Let's say you decide that Las Vegas Sans (LVS) will rise to $47 by September. It is currently trading at $43. The caller asked "should I buy the $47 call?"
The answer is NO! The September 47 Call costs $1.6. So, if you are right, and the stock goes to $47, the stock is on the money, earning no profit. You will lose $1.6. What is the most aggravating trade ever? Being right - and still losing money!
What about buying the September 43 Call for $3.3? To break even, the stock will have to rise to $46.3. If you are indeed right, and the stock rises to $47, you will only earn $.70. The maximum risk is $3.3.

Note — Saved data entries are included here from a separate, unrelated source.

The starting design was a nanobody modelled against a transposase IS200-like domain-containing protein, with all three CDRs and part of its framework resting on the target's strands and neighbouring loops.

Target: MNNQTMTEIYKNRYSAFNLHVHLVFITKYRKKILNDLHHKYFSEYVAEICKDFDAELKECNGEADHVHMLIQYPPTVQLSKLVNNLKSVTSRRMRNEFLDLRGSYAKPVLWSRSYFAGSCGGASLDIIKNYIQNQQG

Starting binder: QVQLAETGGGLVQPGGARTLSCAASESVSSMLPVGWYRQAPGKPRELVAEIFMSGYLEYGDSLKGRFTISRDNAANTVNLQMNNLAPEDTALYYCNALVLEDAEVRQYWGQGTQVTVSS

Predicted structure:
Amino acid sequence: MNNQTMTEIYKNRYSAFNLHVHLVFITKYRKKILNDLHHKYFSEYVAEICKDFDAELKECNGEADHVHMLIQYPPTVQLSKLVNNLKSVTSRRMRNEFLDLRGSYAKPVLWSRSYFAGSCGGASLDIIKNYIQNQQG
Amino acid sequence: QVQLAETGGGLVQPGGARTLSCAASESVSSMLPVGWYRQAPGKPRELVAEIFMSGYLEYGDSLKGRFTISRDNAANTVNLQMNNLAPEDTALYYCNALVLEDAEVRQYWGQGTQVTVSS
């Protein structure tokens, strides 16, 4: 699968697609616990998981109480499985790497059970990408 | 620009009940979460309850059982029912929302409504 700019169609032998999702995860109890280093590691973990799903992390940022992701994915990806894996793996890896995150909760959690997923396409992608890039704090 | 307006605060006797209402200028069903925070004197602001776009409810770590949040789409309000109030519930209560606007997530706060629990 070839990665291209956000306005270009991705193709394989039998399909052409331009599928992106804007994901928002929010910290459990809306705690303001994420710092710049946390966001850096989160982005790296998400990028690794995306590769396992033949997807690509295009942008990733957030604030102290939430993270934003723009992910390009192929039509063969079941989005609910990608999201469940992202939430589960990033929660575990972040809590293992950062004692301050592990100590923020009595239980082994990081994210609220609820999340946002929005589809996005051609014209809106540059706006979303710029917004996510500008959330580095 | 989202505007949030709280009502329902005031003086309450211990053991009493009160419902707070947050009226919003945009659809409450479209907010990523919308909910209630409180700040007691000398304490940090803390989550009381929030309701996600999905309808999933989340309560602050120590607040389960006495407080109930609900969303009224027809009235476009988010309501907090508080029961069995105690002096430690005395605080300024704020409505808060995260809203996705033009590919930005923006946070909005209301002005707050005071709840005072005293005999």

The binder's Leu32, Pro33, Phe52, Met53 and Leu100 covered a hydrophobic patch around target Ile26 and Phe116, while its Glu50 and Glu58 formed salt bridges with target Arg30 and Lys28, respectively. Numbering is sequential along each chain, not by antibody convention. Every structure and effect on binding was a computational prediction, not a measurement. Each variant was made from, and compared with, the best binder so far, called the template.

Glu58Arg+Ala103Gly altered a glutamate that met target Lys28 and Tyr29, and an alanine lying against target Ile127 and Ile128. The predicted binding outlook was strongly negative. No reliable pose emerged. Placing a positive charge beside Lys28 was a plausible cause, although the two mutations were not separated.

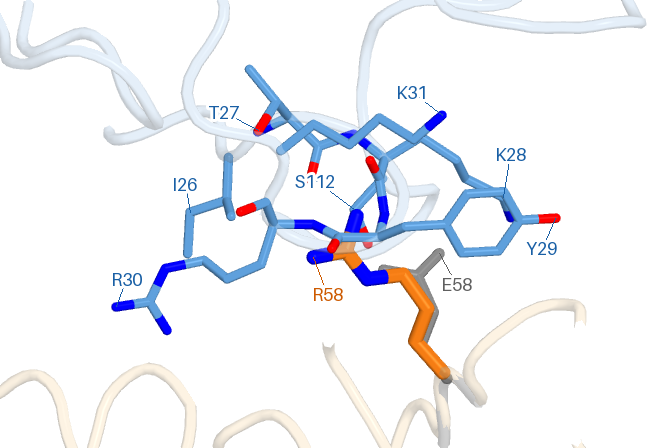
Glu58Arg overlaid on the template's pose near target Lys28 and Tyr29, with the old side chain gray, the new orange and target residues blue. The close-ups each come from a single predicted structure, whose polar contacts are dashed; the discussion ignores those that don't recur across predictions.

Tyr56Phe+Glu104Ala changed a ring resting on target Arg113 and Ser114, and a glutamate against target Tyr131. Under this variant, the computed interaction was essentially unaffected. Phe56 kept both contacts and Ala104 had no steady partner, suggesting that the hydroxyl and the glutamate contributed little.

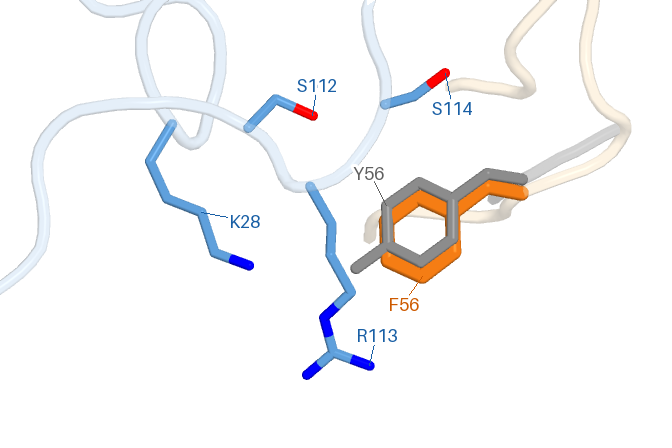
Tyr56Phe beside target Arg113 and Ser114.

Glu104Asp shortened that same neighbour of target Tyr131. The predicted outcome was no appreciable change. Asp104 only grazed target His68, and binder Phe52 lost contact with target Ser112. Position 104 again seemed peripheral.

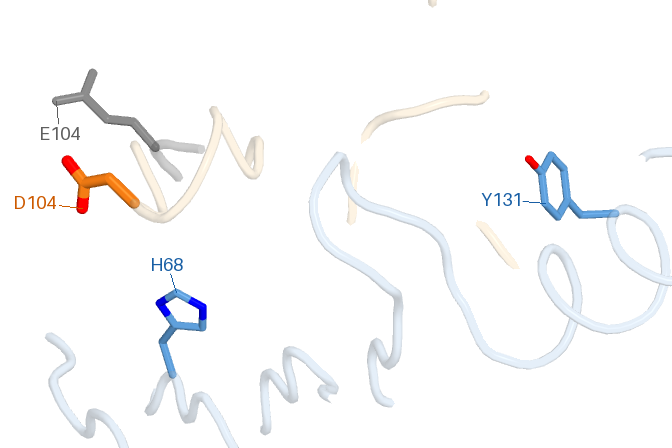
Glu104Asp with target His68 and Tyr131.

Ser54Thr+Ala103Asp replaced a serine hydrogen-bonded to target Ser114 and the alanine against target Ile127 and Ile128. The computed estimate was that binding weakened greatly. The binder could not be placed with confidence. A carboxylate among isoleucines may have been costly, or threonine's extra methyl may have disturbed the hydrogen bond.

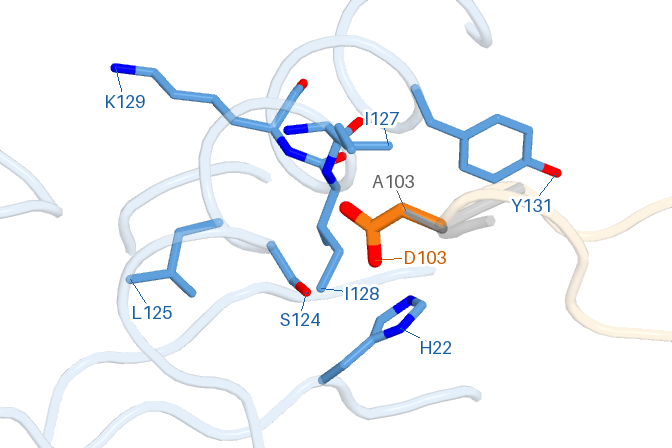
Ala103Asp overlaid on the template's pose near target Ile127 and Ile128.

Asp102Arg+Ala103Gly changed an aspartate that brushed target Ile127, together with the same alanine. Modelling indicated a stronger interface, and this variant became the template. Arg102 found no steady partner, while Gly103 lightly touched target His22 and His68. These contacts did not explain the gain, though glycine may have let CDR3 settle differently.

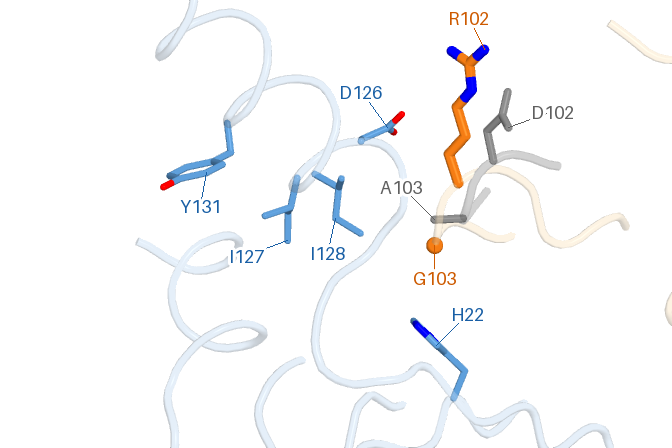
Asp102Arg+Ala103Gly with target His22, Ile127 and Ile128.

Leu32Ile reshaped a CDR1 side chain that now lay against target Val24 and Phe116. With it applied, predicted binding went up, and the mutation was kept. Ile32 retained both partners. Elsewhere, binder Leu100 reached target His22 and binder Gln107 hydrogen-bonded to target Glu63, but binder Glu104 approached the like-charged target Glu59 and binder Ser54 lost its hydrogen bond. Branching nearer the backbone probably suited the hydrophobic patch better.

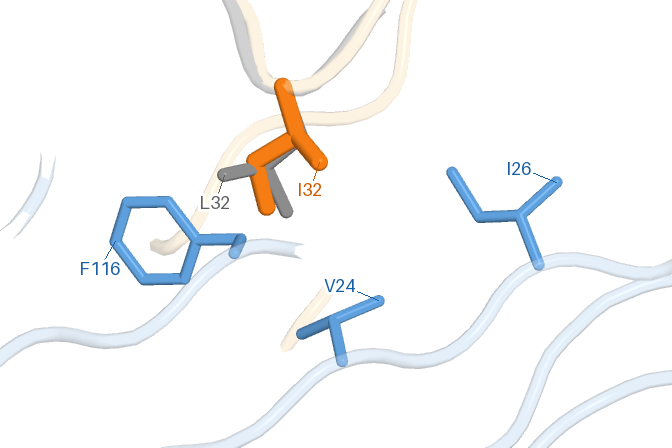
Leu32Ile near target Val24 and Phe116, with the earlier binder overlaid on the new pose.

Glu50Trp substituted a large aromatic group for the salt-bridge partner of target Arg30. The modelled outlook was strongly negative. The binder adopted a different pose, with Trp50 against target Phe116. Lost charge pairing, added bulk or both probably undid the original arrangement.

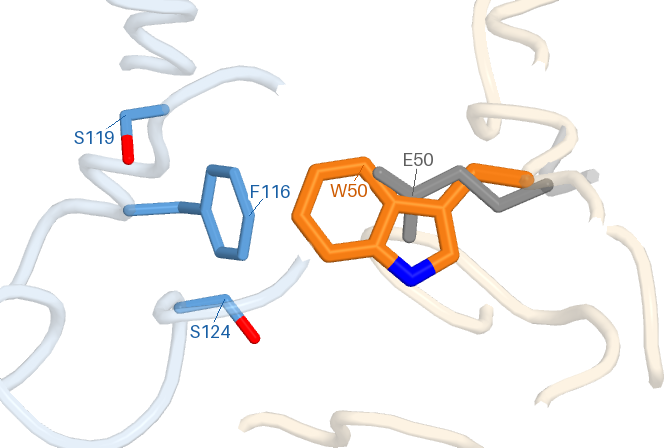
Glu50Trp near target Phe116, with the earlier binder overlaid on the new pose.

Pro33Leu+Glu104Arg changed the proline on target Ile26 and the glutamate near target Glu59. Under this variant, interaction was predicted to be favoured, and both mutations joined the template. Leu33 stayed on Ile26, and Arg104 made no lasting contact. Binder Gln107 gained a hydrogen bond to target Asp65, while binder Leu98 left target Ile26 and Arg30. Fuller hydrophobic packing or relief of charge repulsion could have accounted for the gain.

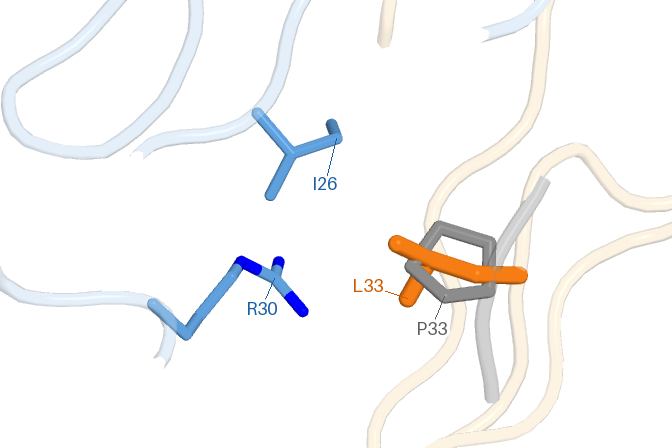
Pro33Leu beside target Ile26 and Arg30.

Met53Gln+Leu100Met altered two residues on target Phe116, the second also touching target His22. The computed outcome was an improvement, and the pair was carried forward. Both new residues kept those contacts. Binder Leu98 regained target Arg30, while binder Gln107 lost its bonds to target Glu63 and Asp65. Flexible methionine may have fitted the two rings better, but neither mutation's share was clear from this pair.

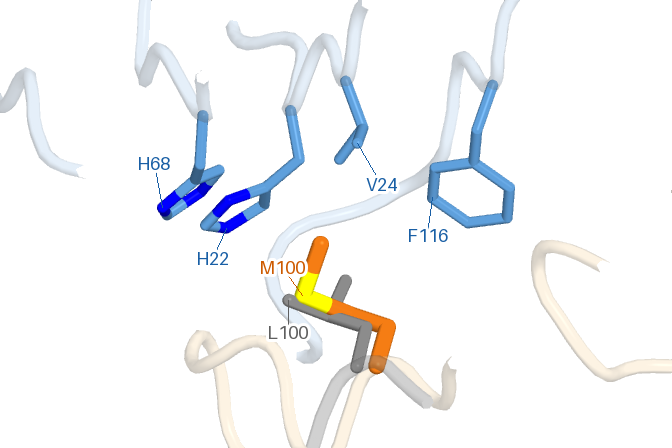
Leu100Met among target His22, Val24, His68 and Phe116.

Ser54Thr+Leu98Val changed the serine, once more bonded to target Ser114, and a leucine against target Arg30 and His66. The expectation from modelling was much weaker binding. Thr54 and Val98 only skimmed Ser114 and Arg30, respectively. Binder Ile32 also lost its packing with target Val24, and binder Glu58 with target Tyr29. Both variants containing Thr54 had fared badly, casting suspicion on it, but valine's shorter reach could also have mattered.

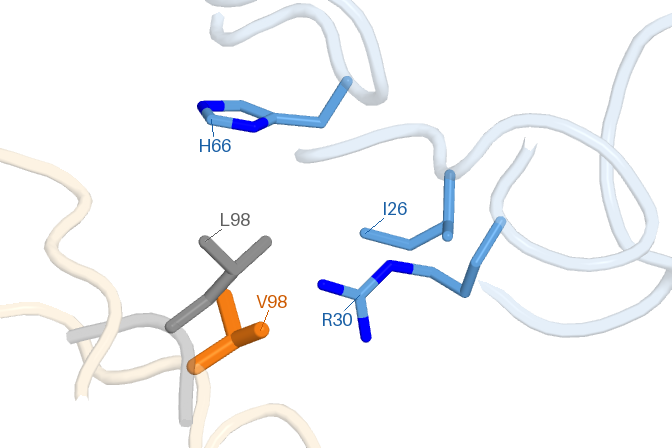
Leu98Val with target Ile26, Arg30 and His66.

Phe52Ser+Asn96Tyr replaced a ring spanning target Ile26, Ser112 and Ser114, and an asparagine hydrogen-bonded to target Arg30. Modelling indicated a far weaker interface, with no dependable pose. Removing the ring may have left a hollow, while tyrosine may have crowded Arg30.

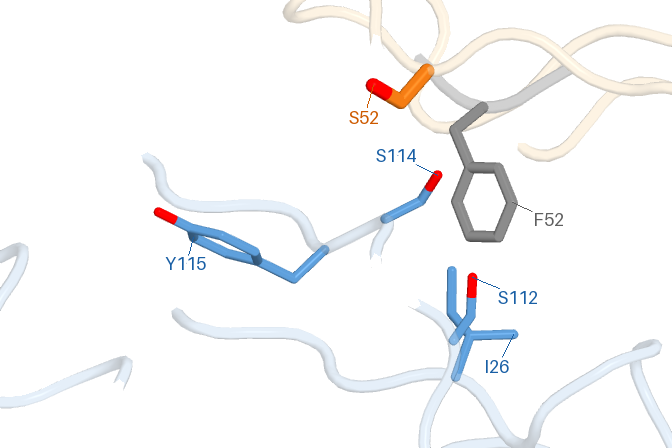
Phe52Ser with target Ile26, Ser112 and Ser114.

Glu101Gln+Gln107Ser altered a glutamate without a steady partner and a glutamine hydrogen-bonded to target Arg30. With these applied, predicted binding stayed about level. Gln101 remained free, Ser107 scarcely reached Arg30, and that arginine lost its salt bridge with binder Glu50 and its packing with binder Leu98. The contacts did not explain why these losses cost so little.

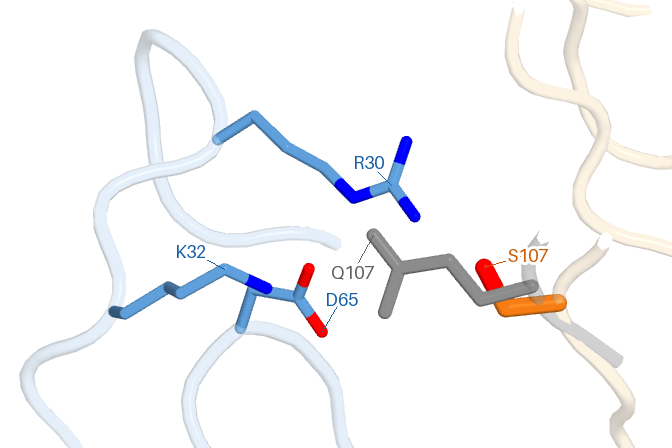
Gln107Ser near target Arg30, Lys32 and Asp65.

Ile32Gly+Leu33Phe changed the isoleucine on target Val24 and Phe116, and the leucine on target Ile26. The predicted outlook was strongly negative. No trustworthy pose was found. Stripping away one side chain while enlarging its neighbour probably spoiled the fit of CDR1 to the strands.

Here is how you can use a bull collar spread to profit, while limiting downside risk:
- Buy a $43 call. This will cost $3.3.
- Sell a $47 call. This will earn you $1.6.
The maximum profit is the difference between the two calls: $4, minus the net cost of the options bought: $1.7. This will give you the maximum profit of $2.3, with a maximum risk of $1.7 (both options expire worthless).
Let's review our strategies assuming you are correct:
- Buy a $47 Call. Risk: $1.6. Reward: $0.
- Buy a $43 Call. Risk: $3.3. Reward: $.70
- Buy a $43 Call, sell the $47. Risk: $1.7. Reward: $2.3.